The Spectral Theorem

Abstract

This chapter offers a proof of the spectral theorem for self-adjoint operators A by Hilbert space intrinsic methods. The starting point is the so-called geometric characterization of self-adjointness in terms of the subspaces of controlled growth \(F(A,r)\subset D^{\infty}(A)=\cap_n D(A^n)\) of the operator, i.e., for a closed symmetric operator A and \(0\leq r <s\) one has \(r\left\Vert{x}\right\Vert\leq \left\Vert{Ax}\right\Vert\leq s\left\Vert{x}\right\Vert\) for all \(x \in F(A,s)\cap F(A,r)^{\perp}\) and such an operator is self-adjoint if, and only if, \(\cup_n F(A,n)\) is dense in the Hilbert space \(\mathcal{H}\). Then spectral families \(E_t, t \in \mathbb{R}\) are introduced as monotone, right-continuous, normalized projection-valued functions on \(\mathbb{R}\).They are characterized by corresponding properties of the family of their ranges \(H_t,t\in \mathbb{R}\). Next we define integrals of continuous functions with respect to a spectral family and study their basic properties. For a self-adjoint operat or \(A\geq 0\) the spectral family E _t is defined by \(\rm{ran}\, E_t =F(A,t)\) for \(t \geq 0\) and \(=\left\{0\right\}\) for \(t<0\).

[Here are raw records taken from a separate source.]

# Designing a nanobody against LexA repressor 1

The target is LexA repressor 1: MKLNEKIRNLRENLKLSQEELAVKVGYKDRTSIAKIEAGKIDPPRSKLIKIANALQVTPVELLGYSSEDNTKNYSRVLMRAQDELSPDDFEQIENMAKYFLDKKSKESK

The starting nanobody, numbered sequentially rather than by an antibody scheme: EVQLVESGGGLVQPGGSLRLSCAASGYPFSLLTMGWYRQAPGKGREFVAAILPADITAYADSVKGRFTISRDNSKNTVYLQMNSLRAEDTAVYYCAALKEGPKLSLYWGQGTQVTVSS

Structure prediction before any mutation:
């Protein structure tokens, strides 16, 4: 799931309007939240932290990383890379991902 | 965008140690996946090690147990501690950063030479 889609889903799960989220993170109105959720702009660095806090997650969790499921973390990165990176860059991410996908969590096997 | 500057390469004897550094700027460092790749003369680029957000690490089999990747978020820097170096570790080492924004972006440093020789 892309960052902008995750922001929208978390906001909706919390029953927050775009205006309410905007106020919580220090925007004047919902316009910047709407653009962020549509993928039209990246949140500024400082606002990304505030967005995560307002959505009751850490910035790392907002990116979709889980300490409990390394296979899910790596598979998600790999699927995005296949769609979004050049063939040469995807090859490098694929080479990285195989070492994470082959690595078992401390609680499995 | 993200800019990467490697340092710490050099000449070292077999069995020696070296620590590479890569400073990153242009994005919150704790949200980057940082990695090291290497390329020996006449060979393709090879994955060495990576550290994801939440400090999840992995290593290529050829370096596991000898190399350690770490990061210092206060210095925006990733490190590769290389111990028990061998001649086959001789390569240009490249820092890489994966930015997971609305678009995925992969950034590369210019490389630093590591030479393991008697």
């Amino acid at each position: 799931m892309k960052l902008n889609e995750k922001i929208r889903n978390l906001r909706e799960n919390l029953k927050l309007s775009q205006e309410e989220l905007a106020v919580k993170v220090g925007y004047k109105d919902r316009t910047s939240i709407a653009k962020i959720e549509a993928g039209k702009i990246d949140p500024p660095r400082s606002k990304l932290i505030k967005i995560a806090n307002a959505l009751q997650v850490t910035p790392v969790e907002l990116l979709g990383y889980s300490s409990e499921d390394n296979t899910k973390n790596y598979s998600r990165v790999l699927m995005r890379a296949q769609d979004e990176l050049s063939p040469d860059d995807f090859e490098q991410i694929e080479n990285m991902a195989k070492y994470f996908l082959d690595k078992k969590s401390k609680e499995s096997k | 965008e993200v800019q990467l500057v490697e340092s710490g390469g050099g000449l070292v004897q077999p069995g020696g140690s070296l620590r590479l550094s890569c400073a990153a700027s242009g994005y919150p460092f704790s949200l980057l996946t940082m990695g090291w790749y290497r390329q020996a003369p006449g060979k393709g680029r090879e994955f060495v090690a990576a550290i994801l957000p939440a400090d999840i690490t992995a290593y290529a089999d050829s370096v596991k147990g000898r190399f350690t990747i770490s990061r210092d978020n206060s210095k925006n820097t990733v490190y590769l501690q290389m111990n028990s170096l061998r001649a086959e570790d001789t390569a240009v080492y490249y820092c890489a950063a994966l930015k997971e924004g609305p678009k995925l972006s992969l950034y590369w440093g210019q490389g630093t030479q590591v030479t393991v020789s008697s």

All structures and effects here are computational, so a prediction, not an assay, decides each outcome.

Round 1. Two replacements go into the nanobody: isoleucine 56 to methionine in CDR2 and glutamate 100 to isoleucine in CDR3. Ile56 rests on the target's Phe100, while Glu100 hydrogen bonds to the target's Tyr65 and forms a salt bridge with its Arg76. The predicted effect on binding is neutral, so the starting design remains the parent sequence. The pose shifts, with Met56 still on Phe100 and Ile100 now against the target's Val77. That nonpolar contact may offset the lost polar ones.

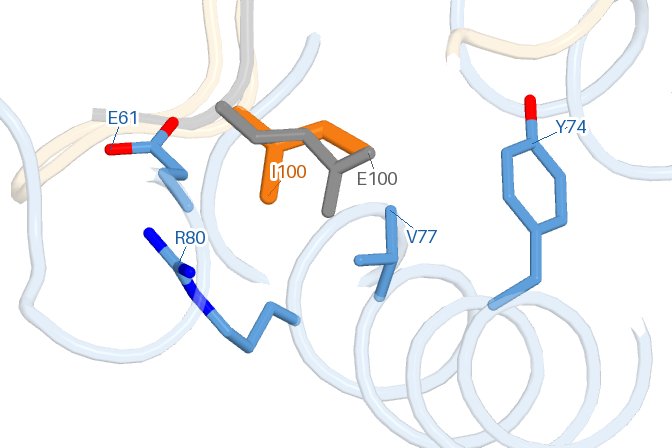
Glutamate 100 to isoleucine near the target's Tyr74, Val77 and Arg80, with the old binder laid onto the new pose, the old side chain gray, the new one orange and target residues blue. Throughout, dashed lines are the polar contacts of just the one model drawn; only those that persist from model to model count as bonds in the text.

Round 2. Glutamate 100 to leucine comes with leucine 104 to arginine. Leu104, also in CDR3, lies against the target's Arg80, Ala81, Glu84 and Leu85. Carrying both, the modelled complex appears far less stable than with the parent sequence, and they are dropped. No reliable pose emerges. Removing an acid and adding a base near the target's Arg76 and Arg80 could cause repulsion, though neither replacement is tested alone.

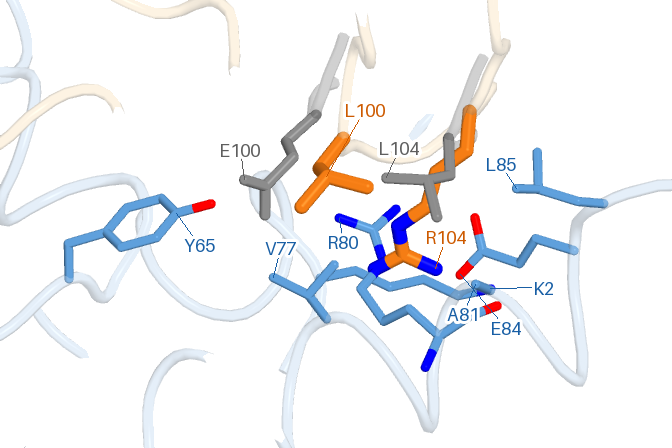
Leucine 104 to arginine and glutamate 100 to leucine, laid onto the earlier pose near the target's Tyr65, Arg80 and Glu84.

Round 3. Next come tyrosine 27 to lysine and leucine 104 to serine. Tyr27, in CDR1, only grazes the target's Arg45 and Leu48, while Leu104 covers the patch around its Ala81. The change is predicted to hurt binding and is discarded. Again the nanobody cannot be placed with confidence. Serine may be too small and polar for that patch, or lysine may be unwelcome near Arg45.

Through various approximations the spectral representation \(A=\int t \mathrm{d} E_t\) follows. The general case can be reduced to the case of positive A. As applications of this approach the maximal self-adjoint part of a closed symmetric operator is easily determined. Furthermore convenient sufficient conditions can be given under which a closed symmetric operator is essentially self-adjoint.